Dexpramipexole was generally well tolerated in a trial involving nearly 1,000 amyotrophic lateral sclerosis (ALS) patients but did not outperform placebo in efficacy (in terms of function or survivability), according to the results of the phase 3 EMPOWER study of dexpramipexole funded by Biogen Idec. The results are published in the November 2013 Lancet Neuology
In a discussion of the study prior to publication at this year's American Academy of Neurology annual meeting, Doug Kerr, Biogen Idec's medical director of neurodegeneration and translational neurology, spoke for everyone in the ALS community when he said the outcome of the trial - one of the largest ALS trials ever conducted - was disappointing. He acknowledged that its proved "very tough" to find better treatments for ALS and added, "But this does not deter us--we are in it to stay."
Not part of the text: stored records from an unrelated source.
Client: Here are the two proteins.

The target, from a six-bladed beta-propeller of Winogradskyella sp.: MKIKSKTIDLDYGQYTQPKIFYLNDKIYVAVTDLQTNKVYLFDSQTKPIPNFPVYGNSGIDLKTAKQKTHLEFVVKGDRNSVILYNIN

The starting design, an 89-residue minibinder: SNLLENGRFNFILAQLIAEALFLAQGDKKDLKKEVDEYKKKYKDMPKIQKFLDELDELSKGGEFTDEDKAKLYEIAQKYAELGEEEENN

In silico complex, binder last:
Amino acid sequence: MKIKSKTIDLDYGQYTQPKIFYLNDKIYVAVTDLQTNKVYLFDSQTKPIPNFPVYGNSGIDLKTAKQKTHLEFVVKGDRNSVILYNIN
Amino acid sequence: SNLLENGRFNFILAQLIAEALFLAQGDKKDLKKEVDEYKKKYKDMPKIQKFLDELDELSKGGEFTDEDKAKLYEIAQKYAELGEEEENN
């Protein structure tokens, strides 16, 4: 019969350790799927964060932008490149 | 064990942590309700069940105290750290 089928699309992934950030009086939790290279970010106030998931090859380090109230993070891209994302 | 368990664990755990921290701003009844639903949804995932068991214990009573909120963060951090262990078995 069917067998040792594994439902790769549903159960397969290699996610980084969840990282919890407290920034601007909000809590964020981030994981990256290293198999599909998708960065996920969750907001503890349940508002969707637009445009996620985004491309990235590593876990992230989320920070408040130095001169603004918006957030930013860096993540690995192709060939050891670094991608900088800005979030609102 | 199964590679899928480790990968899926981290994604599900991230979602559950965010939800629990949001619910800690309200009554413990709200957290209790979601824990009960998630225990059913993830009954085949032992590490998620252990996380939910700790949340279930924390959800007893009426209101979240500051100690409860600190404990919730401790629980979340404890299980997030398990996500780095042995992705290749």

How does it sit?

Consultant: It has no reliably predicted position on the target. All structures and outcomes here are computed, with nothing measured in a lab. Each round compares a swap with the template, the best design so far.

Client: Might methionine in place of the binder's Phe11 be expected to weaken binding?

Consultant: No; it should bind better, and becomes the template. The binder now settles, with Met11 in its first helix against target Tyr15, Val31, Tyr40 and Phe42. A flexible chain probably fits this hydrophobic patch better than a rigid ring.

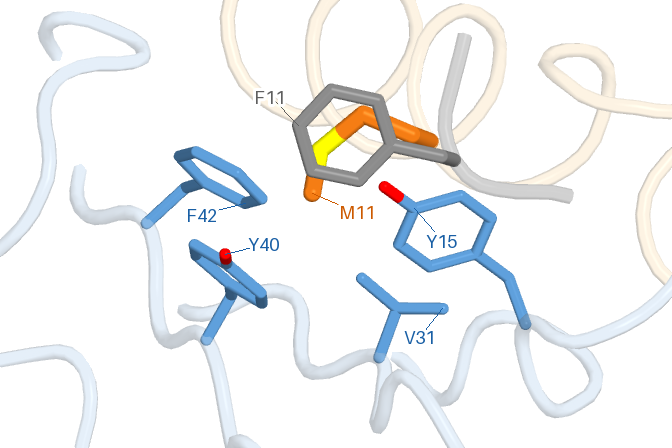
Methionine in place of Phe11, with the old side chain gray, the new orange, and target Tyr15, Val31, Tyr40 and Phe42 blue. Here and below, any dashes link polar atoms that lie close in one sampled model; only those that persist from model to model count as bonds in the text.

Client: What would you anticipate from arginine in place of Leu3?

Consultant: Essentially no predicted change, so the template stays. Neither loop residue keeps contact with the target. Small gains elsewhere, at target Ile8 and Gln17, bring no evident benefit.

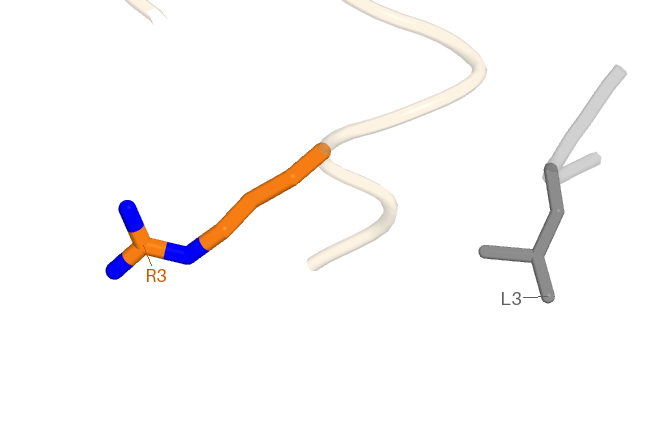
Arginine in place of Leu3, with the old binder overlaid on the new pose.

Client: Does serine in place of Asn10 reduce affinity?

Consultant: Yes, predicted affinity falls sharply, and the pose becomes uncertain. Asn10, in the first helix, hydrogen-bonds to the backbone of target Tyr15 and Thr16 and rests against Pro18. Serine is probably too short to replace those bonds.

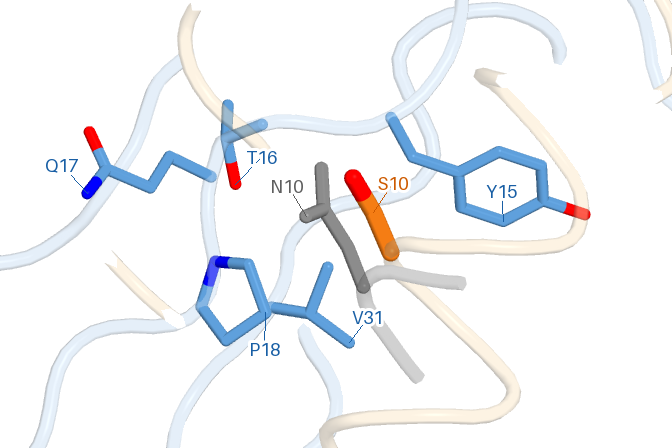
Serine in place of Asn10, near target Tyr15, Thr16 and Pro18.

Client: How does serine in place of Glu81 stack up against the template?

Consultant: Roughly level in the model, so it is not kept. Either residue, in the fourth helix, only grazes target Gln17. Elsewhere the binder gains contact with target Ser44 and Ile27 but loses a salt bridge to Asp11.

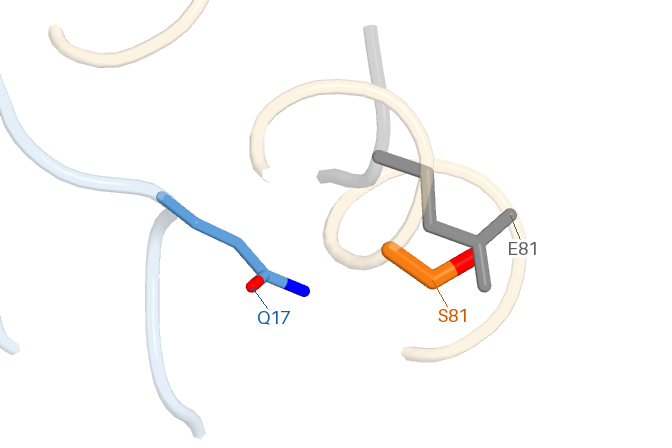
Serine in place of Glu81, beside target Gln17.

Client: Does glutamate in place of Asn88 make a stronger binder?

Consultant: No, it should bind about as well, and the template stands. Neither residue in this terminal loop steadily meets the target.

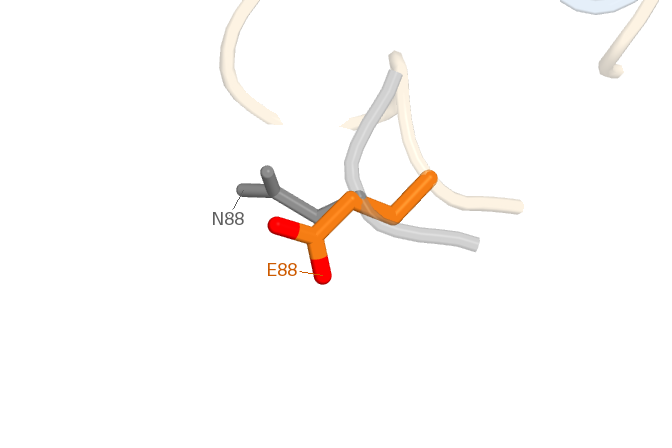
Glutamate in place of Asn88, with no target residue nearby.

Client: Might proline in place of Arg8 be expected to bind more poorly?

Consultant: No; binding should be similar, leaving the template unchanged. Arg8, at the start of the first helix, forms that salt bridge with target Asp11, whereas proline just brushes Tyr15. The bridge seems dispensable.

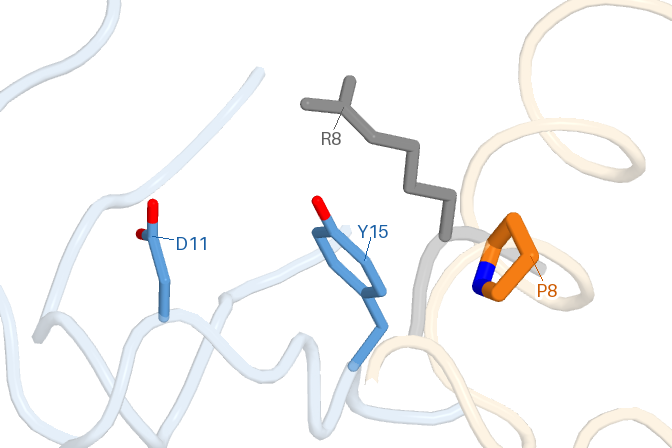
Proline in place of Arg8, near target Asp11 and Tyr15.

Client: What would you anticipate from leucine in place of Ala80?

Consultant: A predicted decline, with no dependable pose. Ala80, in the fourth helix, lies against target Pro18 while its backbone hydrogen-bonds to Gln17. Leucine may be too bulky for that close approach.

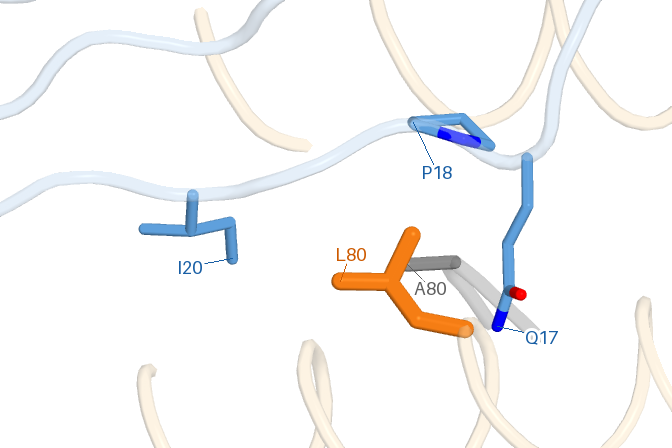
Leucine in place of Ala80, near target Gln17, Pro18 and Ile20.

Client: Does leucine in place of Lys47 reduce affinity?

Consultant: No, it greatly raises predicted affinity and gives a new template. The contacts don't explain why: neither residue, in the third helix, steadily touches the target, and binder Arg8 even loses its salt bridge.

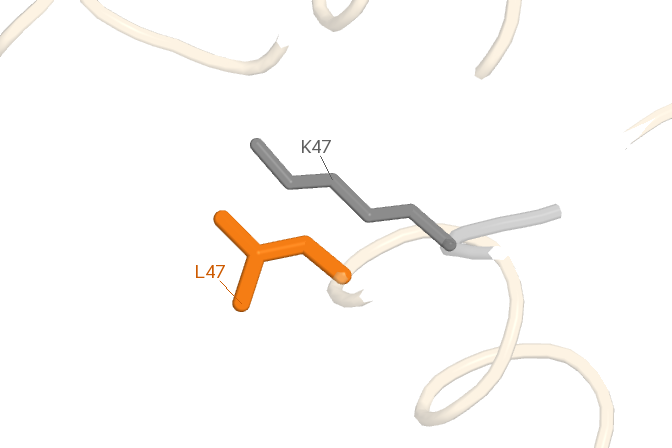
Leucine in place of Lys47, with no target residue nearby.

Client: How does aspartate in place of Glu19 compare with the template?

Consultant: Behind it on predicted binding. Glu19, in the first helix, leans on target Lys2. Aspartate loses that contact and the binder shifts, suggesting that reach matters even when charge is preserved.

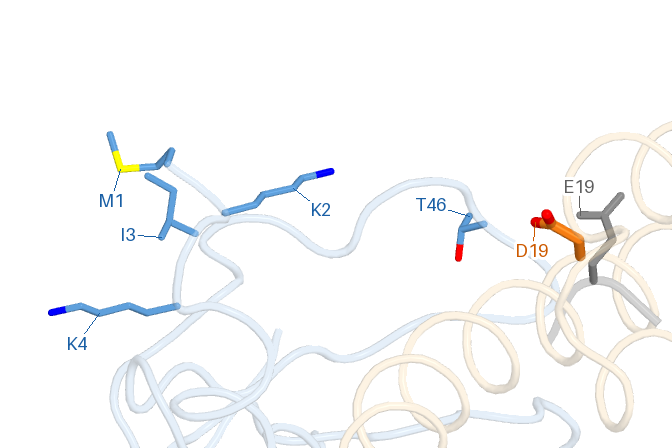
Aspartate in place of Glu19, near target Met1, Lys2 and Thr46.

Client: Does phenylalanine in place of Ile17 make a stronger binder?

In a commentary on the trial published in NEJM's Journal Watch (registration required) on Nov. 1, 2013, Michael Benatar, the Walter Bradley Chair in ALS Research; Associate Professor of Neurology; and Chief of the Neuromuscular Division at the University of Miami, wrote: "The strong rationale for this trial makes the results particularly disappointing and highlights the critical question in drug development of how to decide which drugs hold the most promise and should advance from phase II (safety, mid-development) to phase III (efficacy, late-development) clinical trials. This issue is especially challenging in the field of amyotrophic lateral sclerosis given our incomplete understanding of the basic biology of the disease; the paucity of animal models that meaningfully recapitulate the human disease; and the limitations of existing biomarkers for demonstrating target engagement, pharmacodynamic effect, and/or an impact on disease progression. The results of this trial underscore the immensity of these challenges and emphasize the critical need for continued efforts to improve our ability to select the most promising compounds from phase II trials for further therapeutic development."
Results from about one-third of the clinical trials contained in the ClinicalTrials.gov registry haven't been published within five years of their conclusion, according to a study published Oct. 29, 2013, in the BMJ.
The article authors examined 585 of the listed trials and found that 32 percent of the trials sponsored by industry and 18 percent of non-industry funded trials had not been published years after they ended.
An estimated 250,000 people volunteered for these clinical trials where results never saw the light of day.
The findings certainly add to the case for advocates of more transparency concerning the release of clinical trial data.
October's Psychiatric News featured an interesting overview on the role that pharmacogentics and personalized drugs will play in the future of psychiatric medicine. Experts interviewed believe that new therapies achieved through pharmacogenetic research will play a significantly larger role in coming years.
One of the experts interviewed, Anil Malhotra, director of psychiatry research at New York's Zucker Hillside Hospital, focuses on the link between anti-psychotics and weight gain in a sub-population of patients with schizophrenia. "It's amazing how a person's genetic makeup can predict a person's susceptibility to certain side effects," says Malhotra. "Using genetic tools, such as neuroimaging and other modalities, is very attractive in identifying patients who will benefit more from alternative treatment than from current psychotherapies."
The article noted that the National Institute on Alcohol Abuse and Alcoholism (NIAAA) alone is supporting more than 40 studies focused on personalized treatments for substance abuse.